Ingérence du privé ou d’un donateur

Touchant la gestion/les décisions des institutions

Sanctions abusives, blâmes ou avertissement

Description

En août 2015, Jennifer Berdahl, professeure en études du leadership, du genre et de la diversité à la Sauder School of Business de l’Université de Colombie-Britannique (UBC), publie un billet de blogue spéculant sur le départ soudain du président de l’université, Arvind Gupta, après seulement 13 mois en poste. Elle suggère que Gupta aurait perdu un « concours de masculinité » au sein de la direction de l’UBC, soulignant les défis systémiques rencontrés par les minorités dans des institutions dominées par des hommes blancs.

Interventions controversées

  • Appels téléphoniques : John Montalbano, président du conseil d’administration de l’UBC et donateur du poste de Berdahl, la contacte pour critiquer son billet, estimant qu’il nuit à la réputation du conseil et pourrait compromettre son financement par la Banque Royale du Canada. Des responsables administratifs, dont un doyen associé et une vice-doyenne à l’équité, l’interpellent également, annulant une réunion prévue lorsqu’elle demande à y inclure un représentant syndical.

  • Conséquences perçues : Berdahl dénonce une tentative de « museler » ses opinions, affirmant que ces pressions constituent une atteinte à sa liberté académique.

Réactions institutionnelles

  • Enquête Lynn Smith : Une enquête indépendante menée par l’ex-juge Lynn Smith conclut en octobre 2015 que l’UBC a failli à son obligation de protéger la liberté académique de Berdahl. Bien qu’aucune violation directe ne soit retenue, le rapport juge les actions de Montalbano « sans précédent et imprudentes » et critique l’absence de soutien institutionnel à Berdahl.

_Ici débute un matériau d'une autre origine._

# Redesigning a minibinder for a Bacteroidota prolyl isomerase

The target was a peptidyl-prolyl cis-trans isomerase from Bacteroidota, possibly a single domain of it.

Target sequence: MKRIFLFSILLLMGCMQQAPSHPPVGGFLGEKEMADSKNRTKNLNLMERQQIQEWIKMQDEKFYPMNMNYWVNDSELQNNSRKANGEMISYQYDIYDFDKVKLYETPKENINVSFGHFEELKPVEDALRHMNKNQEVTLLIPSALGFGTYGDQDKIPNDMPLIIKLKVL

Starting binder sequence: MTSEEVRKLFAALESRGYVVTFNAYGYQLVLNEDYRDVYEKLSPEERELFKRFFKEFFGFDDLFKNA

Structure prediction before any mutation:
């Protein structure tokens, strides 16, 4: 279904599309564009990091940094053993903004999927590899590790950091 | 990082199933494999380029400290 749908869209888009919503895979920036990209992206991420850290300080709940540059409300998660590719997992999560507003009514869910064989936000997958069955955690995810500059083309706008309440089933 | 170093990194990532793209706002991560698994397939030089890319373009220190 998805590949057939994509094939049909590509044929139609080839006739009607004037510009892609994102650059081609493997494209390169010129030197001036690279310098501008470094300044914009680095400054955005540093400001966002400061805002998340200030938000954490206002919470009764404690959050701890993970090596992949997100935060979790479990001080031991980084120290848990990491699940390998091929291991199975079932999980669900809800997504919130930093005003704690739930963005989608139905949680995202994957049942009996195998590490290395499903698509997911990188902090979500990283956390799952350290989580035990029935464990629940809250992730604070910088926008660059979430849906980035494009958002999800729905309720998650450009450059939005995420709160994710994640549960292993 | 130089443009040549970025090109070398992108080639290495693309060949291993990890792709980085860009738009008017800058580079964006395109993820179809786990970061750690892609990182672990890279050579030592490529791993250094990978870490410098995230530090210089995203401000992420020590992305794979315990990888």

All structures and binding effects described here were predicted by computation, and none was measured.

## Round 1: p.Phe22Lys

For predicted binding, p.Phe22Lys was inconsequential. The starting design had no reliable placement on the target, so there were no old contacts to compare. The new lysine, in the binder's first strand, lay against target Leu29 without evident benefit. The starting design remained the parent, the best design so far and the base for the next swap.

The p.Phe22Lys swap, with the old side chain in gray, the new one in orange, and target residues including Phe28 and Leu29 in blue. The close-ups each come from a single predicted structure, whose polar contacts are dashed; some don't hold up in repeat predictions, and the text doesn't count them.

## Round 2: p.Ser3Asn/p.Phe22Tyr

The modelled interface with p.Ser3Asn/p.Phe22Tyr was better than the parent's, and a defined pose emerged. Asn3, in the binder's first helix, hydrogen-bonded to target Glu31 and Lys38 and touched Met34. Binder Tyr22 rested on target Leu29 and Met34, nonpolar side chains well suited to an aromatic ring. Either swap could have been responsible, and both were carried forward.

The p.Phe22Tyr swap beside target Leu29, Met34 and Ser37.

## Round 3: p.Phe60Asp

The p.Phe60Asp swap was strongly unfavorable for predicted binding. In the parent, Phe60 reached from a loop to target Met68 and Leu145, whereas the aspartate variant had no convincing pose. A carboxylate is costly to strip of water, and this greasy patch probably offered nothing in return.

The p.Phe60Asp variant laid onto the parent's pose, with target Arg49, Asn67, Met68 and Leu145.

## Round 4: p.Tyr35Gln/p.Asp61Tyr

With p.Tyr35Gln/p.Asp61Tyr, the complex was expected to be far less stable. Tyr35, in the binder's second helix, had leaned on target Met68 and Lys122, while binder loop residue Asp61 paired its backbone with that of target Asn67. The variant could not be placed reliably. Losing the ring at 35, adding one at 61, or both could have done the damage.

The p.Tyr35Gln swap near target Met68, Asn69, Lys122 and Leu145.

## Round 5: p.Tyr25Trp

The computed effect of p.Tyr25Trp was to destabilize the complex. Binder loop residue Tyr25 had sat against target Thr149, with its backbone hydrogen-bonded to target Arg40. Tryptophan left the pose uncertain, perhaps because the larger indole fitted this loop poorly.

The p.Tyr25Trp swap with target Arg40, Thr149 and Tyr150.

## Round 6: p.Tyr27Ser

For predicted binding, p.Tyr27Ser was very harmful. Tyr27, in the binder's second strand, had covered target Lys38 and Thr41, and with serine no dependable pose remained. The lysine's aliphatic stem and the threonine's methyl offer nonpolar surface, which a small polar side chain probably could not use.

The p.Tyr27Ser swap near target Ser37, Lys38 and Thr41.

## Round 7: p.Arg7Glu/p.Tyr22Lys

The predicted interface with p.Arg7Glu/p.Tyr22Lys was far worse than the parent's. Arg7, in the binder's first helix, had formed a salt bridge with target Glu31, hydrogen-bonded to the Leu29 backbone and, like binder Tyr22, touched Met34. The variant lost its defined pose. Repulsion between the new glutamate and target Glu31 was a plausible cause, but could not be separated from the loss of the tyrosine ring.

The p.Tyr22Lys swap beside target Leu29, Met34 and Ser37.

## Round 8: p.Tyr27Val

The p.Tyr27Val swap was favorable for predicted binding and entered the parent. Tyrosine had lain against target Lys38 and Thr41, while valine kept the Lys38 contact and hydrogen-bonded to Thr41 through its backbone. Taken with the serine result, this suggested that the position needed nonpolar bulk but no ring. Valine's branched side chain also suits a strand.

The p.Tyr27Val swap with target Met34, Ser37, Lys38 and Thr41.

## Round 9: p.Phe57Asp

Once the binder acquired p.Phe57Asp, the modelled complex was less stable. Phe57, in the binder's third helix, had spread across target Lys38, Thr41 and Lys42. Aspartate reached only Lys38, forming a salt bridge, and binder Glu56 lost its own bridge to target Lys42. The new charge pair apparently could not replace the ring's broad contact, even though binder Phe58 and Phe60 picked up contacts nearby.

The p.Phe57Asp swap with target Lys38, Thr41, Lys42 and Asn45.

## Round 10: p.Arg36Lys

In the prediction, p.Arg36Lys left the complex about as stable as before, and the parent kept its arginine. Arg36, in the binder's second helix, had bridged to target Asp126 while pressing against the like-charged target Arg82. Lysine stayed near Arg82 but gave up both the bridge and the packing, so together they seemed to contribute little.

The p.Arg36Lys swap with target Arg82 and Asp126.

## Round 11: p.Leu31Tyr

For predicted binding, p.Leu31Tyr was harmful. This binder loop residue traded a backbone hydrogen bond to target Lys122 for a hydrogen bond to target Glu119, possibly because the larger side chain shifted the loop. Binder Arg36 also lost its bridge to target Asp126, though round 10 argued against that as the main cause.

  • Démission de Montalbano : Sous pression, Montalbano démissionne de son poste de président du conseil d’administration.

  • Condamnations : L’Association canadienne des professeures et professeurs d’université (ACPPU) et la Confédération des associations de professeurs de Colombie-Britannique (CUFA BC) dénoncent un manquement systémique à la défense de la liberté académique et réclament des réformes de gouvernance.

Contexte plus large

  • Départ opaque de Gupta : Les raisons exactes du départ de Gupta restent inconnues en raison d’une clause de confidentialité. Des documents divulgués par erreur révèlent des tensions croissantes entre Gupta et le conseil d’administration, notamment des critiques sur sa gestion des relations avec les parties prenantes.

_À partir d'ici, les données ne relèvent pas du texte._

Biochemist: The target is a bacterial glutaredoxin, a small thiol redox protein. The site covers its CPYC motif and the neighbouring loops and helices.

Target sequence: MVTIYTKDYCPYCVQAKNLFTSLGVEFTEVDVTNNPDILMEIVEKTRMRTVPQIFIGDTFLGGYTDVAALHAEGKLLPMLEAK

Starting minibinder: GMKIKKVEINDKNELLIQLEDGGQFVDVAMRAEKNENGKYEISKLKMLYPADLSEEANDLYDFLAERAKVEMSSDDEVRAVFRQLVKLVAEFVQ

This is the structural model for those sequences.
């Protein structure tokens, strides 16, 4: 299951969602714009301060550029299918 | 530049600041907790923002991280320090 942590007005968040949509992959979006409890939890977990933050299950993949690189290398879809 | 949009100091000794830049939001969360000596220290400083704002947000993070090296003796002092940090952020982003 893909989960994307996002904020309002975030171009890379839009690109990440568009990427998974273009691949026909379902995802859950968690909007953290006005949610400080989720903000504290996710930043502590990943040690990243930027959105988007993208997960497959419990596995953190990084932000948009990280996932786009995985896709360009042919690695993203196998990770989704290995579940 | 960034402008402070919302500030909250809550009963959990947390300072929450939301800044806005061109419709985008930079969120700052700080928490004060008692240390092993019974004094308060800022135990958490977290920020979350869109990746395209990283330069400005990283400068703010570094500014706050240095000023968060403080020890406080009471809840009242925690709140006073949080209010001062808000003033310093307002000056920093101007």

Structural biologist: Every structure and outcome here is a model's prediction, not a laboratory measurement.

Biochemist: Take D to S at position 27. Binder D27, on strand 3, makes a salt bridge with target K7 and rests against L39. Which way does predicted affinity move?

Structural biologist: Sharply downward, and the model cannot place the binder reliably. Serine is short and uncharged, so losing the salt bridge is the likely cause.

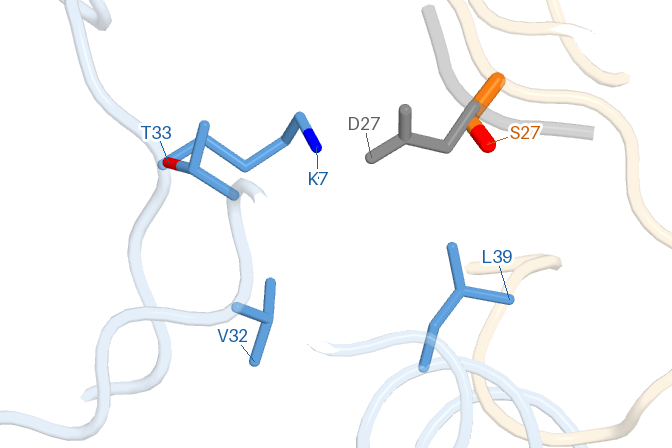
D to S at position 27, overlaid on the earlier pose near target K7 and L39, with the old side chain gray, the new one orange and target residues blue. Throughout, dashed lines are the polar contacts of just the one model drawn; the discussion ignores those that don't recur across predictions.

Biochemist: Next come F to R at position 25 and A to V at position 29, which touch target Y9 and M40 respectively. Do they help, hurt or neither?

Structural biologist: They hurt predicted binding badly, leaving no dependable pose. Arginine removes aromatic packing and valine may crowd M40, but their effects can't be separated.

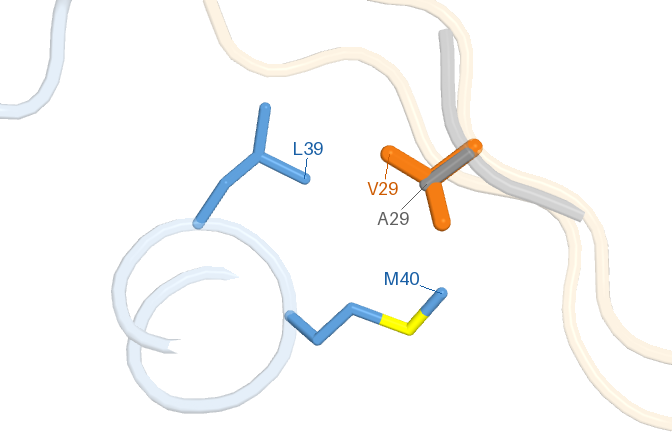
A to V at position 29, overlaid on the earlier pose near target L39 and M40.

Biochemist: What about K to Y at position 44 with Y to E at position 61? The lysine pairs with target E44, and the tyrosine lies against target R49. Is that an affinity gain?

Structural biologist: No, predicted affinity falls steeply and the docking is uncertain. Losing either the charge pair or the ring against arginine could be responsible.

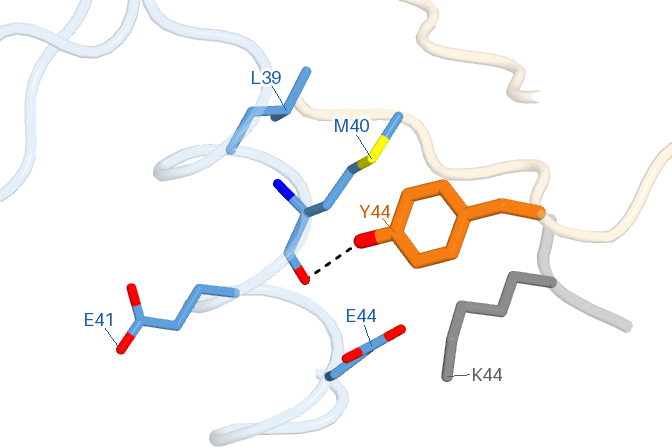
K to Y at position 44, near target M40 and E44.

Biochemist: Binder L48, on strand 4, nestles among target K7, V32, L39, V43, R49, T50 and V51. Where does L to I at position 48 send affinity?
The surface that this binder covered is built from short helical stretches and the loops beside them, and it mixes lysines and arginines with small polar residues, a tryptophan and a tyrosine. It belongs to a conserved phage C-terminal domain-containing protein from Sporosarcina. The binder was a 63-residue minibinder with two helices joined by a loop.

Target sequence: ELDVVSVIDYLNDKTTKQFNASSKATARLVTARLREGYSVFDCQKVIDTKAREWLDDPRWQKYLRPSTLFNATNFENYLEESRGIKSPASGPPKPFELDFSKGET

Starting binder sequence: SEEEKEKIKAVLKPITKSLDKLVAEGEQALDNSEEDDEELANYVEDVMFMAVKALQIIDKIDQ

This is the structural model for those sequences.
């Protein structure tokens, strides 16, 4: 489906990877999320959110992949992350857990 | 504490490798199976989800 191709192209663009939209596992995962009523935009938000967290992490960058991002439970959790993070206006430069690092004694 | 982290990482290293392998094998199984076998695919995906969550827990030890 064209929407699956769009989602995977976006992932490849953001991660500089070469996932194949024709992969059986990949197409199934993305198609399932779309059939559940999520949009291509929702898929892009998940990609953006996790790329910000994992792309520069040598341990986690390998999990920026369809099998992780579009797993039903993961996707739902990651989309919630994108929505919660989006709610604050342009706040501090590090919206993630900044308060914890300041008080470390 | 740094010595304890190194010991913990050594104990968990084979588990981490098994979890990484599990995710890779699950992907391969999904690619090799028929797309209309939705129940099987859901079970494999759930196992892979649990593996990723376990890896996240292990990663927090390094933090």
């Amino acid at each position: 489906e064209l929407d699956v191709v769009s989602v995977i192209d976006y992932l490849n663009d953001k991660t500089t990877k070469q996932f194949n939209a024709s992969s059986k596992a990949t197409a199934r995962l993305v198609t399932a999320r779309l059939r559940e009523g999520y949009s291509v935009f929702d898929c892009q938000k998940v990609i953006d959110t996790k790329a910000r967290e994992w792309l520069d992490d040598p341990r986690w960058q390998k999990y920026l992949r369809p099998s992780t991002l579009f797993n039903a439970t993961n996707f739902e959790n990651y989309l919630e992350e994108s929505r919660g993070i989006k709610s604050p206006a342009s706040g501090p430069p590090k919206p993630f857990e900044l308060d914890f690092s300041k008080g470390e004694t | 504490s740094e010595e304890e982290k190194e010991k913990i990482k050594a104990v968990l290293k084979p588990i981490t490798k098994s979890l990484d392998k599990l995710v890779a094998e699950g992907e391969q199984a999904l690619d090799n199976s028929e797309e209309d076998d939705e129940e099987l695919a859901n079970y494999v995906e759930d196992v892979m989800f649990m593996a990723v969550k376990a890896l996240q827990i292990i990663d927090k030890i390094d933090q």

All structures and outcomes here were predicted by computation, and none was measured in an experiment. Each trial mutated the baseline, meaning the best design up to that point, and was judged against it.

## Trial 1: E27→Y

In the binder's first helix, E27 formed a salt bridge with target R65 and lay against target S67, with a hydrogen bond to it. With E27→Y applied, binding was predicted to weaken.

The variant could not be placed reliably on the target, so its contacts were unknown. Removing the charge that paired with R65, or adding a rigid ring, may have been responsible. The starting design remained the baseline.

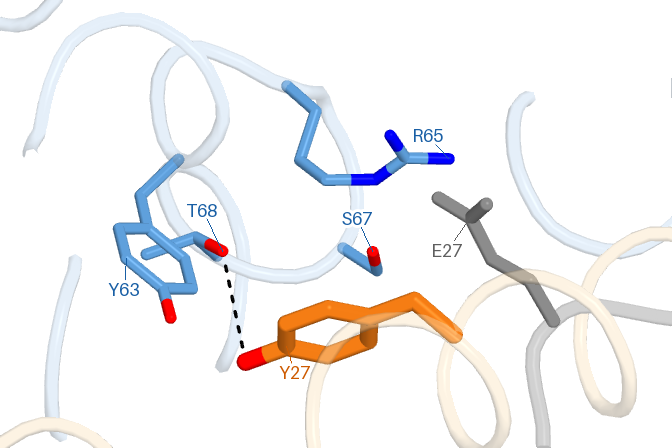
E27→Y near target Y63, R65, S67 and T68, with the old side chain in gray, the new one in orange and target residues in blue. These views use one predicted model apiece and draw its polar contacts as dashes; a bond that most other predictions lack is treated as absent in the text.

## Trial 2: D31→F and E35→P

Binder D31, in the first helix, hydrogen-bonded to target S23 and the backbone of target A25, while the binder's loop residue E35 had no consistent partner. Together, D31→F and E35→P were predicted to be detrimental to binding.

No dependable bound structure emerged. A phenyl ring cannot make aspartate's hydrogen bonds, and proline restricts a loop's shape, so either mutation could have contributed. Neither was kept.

  • Débats sur la transparence : L’affaire soulève des questions sur l’opacité des processus décisionnels à l’UBC et l’influence excessive des administrateurs nommés politiquement.

Impact académique et médiatique

  • Mobilisation : Plus de 5 000 signatures sont recueillies pour soutenir Berdahl, tandis que des professeurs critiquent la culture « corporative » de l’UBC.

  • Enjeux structurels : Le cas met en lumière les tensions entre liberté d’expression, responsabilités administratives et pressions externes dans les universités canadiennes, incitant à des appels pour renforcer l’autonomie académique et la transparence institutionnelle.

Résolution : Aucune sanction disciplinaire n’est imposée à Berdahl, mais l’UBC s’engage à revoir ses politiques de gouvernance. L’affaire reste un exemple emblématique des défis liés à la protection de la liberté académique face aux intérêts institutionnels.